Data excerpts:
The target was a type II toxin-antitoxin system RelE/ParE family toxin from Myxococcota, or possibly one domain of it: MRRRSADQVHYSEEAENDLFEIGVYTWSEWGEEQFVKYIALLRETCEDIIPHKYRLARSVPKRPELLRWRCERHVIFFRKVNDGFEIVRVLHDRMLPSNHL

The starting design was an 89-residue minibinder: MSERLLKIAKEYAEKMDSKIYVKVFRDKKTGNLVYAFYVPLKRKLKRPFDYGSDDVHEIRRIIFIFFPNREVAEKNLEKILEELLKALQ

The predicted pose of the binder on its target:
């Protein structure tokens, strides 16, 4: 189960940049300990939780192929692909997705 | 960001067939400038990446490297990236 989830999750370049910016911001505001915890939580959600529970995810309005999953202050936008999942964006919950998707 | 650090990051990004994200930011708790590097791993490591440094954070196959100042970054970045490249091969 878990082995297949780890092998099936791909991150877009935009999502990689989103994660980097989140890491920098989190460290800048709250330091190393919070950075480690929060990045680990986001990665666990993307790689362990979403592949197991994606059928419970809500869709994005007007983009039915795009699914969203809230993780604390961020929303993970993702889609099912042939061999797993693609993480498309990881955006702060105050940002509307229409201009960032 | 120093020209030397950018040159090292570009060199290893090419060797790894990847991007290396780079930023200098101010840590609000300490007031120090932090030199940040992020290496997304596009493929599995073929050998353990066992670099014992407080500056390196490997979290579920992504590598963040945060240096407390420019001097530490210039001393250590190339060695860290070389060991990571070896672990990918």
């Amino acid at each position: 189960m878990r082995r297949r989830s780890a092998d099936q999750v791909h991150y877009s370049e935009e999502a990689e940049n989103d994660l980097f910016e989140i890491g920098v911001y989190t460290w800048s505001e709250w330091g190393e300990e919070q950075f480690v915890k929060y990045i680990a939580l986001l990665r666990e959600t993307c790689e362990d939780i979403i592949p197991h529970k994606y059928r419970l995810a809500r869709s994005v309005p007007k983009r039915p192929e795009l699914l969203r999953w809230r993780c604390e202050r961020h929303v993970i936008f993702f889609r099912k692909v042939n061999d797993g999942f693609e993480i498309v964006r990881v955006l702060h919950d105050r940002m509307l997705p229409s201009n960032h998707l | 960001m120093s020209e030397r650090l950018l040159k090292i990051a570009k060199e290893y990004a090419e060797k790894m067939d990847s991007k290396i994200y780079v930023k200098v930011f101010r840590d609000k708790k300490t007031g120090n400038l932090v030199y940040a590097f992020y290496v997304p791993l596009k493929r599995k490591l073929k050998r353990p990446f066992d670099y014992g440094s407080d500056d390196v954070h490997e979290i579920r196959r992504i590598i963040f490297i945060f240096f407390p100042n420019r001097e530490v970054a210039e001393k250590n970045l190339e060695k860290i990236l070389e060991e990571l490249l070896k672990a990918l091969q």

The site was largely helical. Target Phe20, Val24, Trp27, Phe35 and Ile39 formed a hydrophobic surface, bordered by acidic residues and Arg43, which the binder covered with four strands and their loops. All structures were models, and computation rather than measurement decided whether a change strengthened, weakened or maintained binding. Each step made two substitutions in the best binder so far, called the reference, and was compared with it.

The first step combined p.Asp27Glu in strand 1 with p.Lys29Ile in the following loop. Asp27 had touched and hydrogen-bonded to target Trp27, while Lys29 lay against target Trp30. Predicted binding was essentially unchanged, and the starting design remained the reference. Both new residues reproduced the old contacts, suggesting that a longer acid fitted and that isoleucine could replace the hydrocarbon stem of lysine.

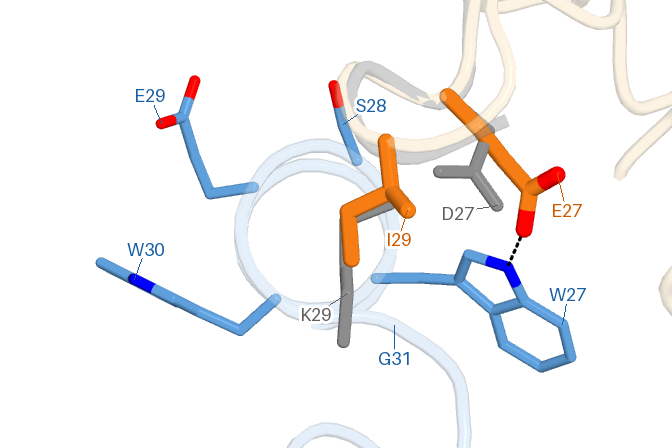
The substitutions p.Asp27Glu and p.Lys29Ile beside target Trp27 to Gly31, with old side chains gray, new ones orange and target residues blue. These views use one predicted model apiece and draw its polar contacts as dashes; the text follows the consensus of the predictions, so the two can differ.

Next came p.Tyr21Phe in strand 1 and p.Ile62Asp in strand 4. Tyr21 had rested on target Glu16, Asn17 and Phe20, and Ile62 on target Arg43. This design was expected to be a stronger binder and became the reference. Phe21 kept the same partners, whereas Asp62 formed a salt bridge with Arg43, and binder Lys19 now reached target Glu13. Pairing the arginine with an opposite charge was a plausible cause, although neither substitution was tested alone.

> [HOW TO COMPLETE THIS TASK]: Up to and including the line with "The predicted pose", repeat the entries exactly, beginning at their first line.

> [COMPLETED TASK]:
The target was a type II toxin-antitoxin system RelE/ParE family toxin from Myxococcota, or possibly one domain of it: MRRRSADQVHYSEEAENDLFEIGVYTWSEWGEEQFVKYIALLRETCEDIIPHKYRLARSVPKRPELLRWRCERHVIFFRKVNDGFEIVRVLHDRMLPSNHL

The starting design was an 89-residue minibinder: MSERLLKIAKEYAEKMDSKIYVKVFRDKKTGNLVYAFYVPLKRKLKRPFDYGSDDVHEIRRIIFIFFPNREVAEKNLEKILEELLKALQ

The predicted pose of the binder on its target:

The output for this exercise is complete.